Wildlife Managers Seek Reasons Why Geese Move To Cities
Wildlife managers in eastern Washington suspect Canada geese may be moving away from their country homes into cities.
This month, biologists are capturing geese, putting identification markers on them, then letting them go. Inland Northwest Correspondent Doug Nadvornick reports they hope to track the animals' migratory patterns.
In a grassy field on the Gonzaga University campus in Spokane, Washington Fish and Wildlife biologists and volunteers have trapped about 15 Canada geese. Two men in a makeshift cage hand the struggling birds to volunteers who walk them to a truck.
There Don Kraege uses pliers to fit metal bands over their lower legs.
Don Kraege: "We're taking the age and the sex. That helps us figure out where the juveniles and the first-year birds go versus the older birds. That's a young one."
Kraege lowers the goose to the ground and it scampers down a bank to the Spokane River.
Hunters who shoot these birds are asked to report the numbers on the band. State officials say they heard from hunters as far away as northern Alberta and Saskatchewan.
Waterfowl specialist Mikel Moore says, for the last 10 years, she and other waterfowl biologists have found fewer geese in traditional rural nesting places. She says the problem is serious enough that, two years ago, the state cut short its annual fall goose hunt east of the Cascades.
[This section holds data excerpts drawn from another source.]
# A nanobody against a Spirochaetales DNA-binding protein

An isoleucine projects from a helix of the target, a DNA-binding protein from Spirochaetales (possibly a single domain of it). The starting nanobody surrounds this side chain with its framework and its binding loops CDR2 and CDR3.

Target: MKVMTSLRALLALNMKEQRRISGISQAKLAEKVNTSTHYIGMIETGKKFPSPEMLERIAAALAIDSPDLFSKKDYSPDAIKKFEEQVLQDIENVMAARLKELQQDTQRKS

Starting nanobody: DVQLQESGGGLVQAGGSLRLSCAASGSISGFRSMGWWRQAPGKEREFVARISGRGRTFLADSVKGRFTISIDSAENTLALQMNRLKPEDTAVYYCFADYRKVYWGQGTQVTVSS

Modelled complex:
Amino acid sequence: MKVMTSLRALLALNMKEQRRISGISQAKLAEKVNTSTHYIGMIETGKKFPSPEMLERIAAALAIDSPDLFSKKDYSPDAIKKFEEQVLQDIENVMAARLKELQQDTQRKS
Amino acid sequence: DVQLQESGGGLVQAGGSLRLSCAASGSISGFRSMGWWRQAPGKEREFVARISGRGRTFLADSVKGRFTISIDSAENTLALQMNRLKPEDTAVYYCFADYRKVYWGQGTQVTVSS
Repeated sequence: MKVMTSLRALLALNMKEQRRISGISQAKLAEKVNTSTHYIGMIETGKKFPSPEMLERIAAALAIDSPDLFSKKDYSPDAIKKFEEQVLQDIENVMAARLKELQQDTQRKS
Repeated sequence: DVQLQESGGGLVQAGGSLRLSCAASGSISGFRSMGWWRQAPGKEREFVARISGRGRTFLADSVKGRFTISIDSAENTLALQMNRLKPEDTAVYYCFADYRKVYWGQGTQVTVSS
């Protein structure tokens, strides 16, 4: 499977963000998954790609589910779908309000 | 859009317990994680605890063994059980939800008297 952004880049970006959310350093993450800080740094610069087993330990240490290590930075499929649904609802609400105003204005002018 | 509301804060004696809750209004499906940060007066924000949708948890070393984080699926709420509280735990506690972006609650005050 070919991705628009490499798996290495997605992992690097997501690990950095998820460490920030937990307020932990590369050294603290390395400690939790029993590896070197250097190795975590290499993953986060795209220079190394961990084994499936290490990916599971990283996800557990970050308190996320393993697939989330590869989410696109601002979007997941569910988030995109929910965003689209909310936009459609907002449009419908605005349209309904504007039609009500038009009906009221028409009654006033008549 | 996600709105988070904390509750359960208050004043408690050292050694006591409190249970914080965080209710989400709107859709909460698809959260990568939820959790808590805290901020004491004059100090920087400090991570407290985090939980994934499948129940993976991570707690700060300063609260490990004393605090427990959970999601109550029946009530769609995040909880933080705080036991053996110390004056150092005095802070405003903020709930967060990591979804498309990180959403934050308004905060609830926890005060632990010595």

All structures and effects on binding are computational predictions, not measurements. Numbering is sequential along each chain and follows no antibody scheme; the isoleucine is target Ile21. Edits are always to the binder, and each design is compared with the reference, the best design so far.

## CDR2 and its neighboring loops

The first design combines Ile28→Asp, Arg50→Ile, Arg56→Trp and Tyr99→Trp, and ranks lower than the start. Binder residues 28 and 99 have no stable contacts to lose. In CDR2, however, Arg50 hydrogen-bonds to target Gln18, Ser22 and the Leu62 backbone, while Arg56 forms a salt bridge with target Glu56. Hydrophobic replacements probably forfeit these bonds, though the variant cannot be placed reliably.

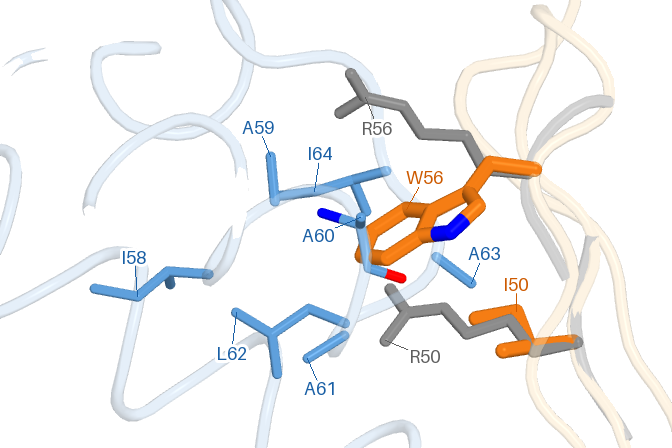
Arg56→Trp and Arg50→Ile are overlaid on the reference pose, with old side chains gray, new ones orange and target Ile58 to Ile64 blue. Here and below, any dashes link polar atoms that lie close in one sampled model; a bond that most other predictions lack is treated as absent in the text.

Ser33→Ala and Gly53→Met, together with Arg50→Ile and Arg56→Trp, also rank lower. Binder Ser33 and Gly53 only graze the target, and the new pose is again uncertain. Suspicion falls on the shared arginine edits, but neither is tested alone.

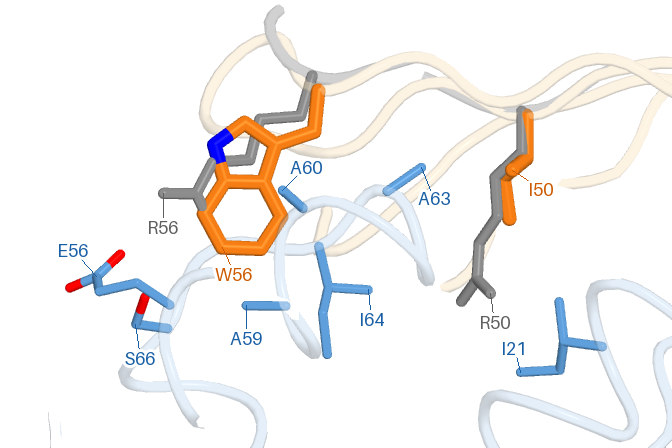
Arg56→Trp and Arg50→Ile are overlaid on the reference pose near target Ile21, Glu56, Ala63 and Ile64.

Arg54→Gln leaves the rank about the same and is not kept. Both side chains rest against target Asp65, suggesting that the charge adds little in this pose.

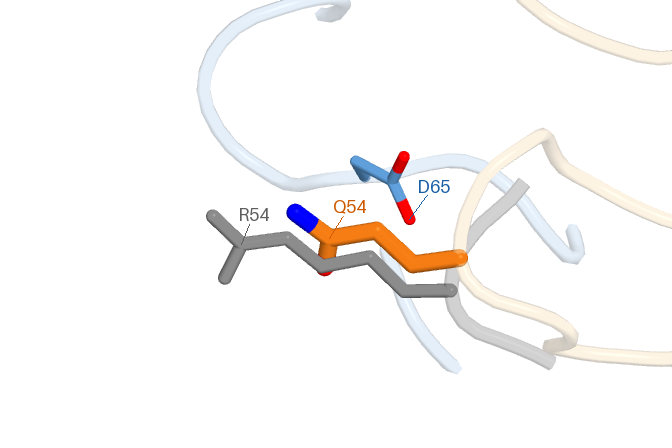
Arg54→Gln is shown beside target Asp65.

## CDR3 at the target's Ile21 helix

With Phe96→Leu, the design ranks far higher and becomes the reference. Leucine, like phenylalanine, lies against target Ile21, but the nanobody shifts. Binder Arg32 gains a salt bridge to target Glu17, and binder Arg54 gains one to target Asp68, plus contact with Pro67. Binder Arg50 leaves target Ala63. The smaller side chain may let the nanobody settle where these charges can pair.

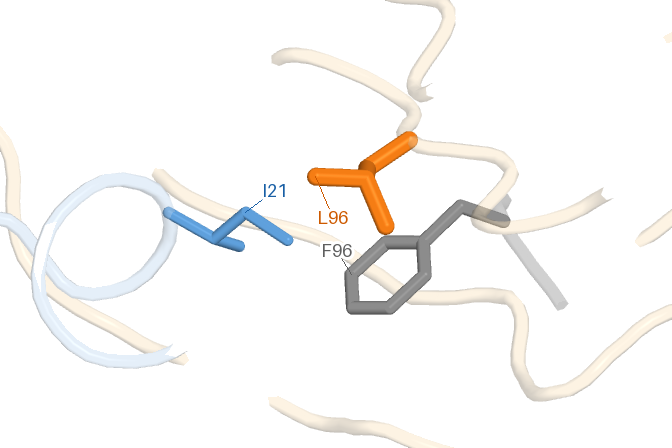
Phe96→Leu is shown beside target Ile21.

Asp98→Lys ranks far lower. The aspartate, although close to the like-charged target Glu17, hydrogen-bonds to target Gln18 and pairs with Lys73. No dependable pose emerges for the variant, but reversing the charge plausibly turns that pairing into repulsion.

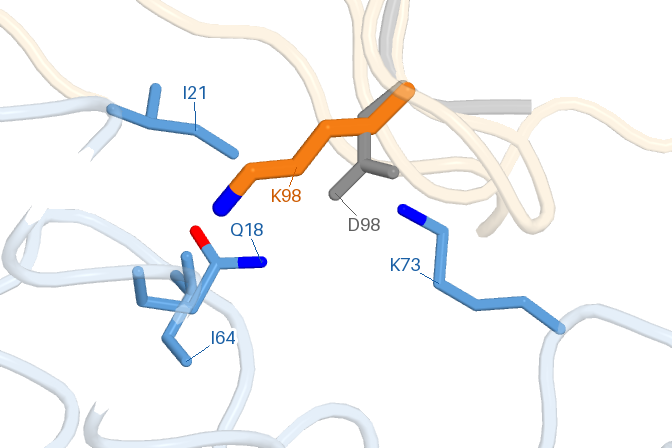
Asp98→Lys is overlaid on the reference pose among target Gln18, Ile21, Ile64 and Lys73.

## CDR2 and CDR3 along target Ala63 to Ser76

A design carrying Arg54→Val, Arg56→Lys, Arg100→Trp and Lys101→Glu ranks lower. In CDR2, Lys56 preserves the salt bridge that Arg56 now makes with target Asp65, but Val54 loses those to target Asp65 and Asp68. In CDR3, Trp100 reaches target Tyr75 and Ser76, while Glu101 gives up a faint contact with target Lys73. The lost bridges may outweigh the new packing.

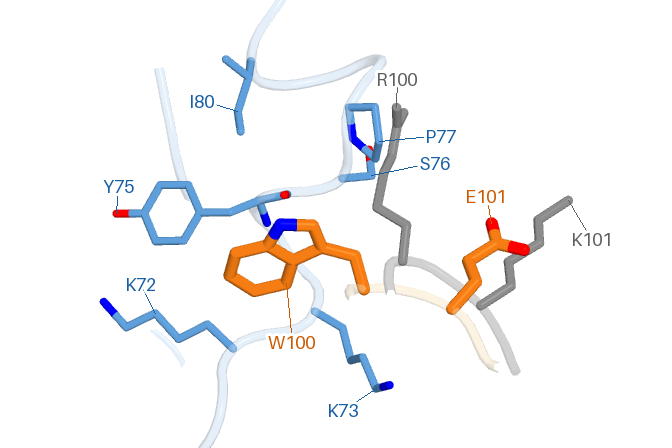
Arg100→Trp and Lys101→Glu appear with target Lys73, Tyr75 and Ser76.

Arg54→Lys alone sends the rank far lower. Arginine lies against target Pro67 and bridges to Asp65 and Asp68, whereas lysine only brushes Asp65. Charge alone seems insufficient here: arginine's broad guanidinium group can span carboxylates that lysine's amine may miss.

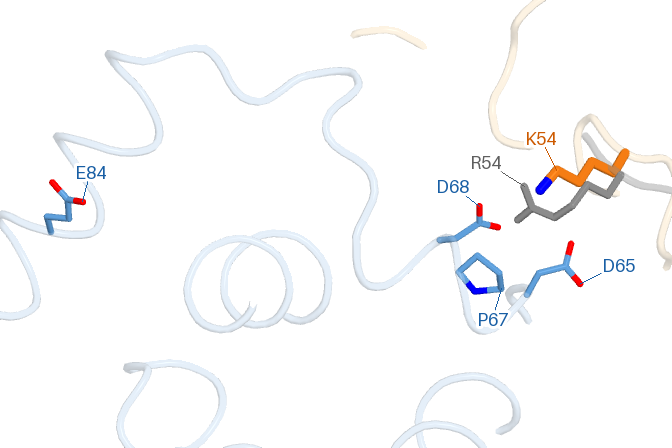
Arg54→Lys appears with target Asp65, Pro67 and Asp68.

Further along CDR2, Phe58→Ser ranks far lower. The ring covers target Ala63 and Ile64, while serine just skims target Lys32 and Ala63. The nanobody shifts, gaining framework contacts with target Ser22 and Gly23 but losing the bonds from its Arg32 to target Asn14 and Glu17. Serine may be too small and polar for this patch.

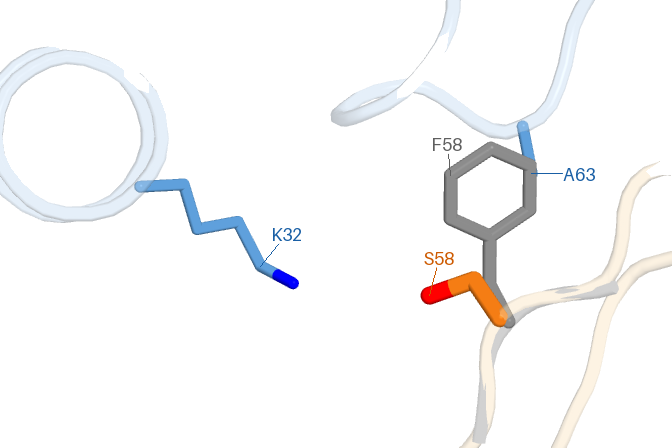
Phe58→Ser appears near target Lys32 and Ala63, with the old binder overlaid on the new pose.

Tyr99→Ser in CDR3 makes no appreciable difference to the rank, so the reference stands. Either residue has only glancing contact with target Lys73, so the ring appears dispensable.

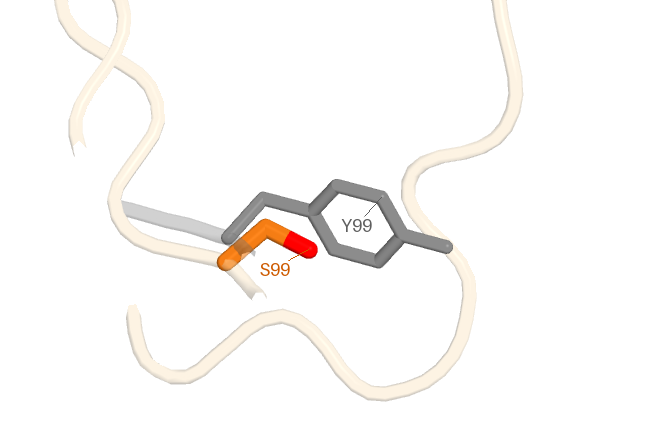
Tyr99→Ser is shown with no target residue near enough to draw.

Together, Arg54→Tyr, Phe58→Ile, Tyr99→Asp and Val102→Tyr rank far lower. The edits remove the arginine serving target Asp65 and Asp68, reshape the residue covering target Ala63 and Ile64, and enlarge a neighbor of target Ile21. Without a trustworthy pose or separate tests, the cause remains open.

She says, since then, biologists have been tagging geese to find out where they're going.
Mikel Moore: "We should be able to detect if birds are moving from traditional breeding areas into urban areas, plus we can determine if our harvest rates are at a sustainable level."
Moore says biologists aren't sure yet why more geese are becoming urban creatures. They suspect some have figured out that living in the city means they'll be fed well and won't be hunted.